> **Exercise**: Each line from the one containing "Step 2, Tyr52Leu, replaces" through the final line of the data below must be repeated exactly.

Items from a dataset:
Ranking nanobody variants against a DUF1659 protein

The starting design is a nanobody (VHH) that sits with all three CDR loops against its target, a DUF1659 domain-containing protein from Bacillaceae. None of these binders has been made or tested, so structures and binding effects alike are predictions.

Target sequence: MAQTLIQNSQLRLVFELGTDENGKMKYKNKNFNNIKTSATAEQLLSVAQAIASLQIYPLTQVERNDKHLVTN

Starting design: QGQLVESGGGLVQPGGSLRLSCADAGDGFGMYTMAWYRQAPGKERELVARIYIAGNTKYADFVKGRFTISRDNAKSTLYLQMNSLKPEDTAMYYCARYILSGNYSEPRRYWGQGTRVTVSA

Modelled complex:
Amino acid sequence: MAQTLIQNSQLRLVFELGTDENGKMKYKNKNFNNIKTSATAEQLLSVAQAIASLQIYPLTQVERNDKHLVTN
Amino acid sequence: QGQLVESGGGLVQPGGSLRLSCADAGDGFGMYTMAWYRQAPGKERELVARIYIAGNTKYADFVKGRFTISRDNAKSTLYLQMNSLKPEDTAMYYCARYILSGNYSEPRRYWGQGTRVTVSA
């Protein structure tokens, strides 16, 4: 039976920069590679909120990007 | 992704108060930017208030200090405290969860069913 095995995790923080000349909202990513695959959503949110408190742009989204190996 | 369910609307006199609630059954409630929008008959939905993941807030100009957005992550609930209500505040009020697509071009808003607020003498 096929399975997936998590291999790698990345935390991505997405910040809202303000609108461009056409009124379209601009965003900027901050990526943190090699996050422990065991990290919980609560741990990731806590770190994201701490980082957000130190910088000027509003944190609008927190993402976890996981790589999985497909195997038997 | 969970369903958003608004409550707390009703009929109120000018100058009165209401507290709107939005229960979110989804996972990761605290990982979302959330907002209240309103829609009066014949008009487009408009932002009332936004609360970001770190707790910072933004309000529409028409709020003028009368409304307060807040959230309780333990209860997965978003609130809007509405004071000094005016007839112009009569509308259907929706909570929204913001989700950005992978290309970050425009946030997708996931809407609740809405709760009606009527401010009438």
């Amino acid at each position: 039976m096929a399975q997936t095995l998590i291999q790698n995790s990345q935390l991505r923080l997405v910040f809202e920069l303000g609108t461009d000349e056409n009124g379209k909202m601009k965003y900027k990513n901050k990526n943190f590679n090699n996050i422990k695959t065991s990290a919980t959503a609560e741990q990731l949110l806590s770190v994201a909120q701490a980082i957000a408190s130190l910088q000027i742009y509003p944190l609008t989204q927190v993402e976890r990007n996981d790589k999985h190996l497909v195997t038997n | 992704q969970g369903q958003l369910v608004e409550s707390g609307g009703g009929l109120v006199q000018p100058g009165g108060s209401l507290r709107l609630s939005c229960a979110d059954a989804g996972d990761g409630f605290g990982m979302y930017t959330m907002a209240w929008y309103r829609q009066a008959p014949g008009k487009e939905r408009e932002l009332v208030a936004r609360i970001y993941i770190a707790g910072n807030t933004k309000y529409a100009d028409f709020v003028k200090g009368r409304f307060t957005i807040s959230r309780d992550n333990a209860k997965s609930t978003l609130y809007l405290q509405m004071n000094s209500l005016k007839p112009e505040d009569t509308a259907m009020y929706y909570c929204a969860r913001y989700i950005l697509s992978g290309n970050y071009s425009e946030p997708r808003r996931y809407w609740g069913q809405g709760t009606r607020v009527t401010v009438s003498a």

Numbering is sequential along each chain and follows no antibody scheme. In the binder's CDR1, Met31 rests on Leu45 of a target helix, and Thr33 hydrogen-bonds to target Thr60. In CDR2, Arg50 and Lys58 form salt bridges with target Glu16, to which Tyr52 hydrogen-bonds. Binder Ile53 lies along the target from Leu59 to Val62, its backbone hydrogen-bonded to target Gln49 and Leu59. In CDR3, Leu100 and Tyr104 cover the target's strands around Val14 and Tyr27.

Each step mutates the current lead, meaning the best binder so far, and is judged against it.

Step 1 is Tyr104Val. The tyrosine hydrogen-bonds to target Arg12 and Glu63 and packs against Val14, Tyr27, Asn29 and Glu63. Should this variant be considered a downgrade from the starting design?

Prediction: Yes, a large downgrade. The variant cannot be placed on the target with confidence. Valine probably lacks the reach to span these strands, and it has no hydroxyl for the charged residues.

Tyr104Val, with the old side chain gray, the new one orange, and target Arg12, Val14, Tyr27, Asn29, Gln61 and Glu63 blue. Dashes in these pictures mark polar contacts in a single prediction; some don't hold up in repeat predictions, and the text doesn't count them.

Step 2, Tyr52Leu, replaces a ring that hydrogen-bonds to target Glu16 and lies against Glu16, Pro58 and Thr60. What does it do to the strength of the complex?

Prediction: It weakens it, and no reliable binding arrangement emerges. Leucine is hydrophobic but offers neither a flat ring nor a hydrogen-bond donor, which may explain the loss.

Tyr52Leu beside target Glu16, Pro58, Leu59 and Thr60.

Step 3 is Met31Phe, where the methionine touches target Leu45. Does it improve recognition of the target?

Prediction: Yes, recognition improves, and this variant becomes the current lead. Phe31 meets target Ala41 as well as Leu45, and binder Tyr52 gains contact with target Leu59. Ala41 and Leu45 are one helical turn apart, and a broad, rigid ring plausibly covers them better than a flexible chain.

> **Answer for this exercise**:
Step 2, Tyr52Leu, replaces a ring that hydrogen-bonds to target Glu16 and lies against Glu16, Pro58 and Thr60. What does it do to the strength of the complex?

Prediction: It weakens it, and no reliable binding arrangement emerges. Leucine is hydrophobic but offers neither a flat ring nor a hydrogen-bond donor, which may explain the loss.

Tyr52Leu beside target Glu16, Pro58, Leu59 and Thr60.

Step 3 is Met31Phe, where the methionine touches target Leu45. Does it improve recognition of the target?

Prediction: Yes, recognition improves, and this variant becomes the current lead. Phe31 meets target Ala41 as well as Leu45, and binder Tyr52 gains contact with target Leu59. Ala41 and Leu45 are one helical turn apart, and a broad, rigid ring plausibly covers them better than a flexible chain.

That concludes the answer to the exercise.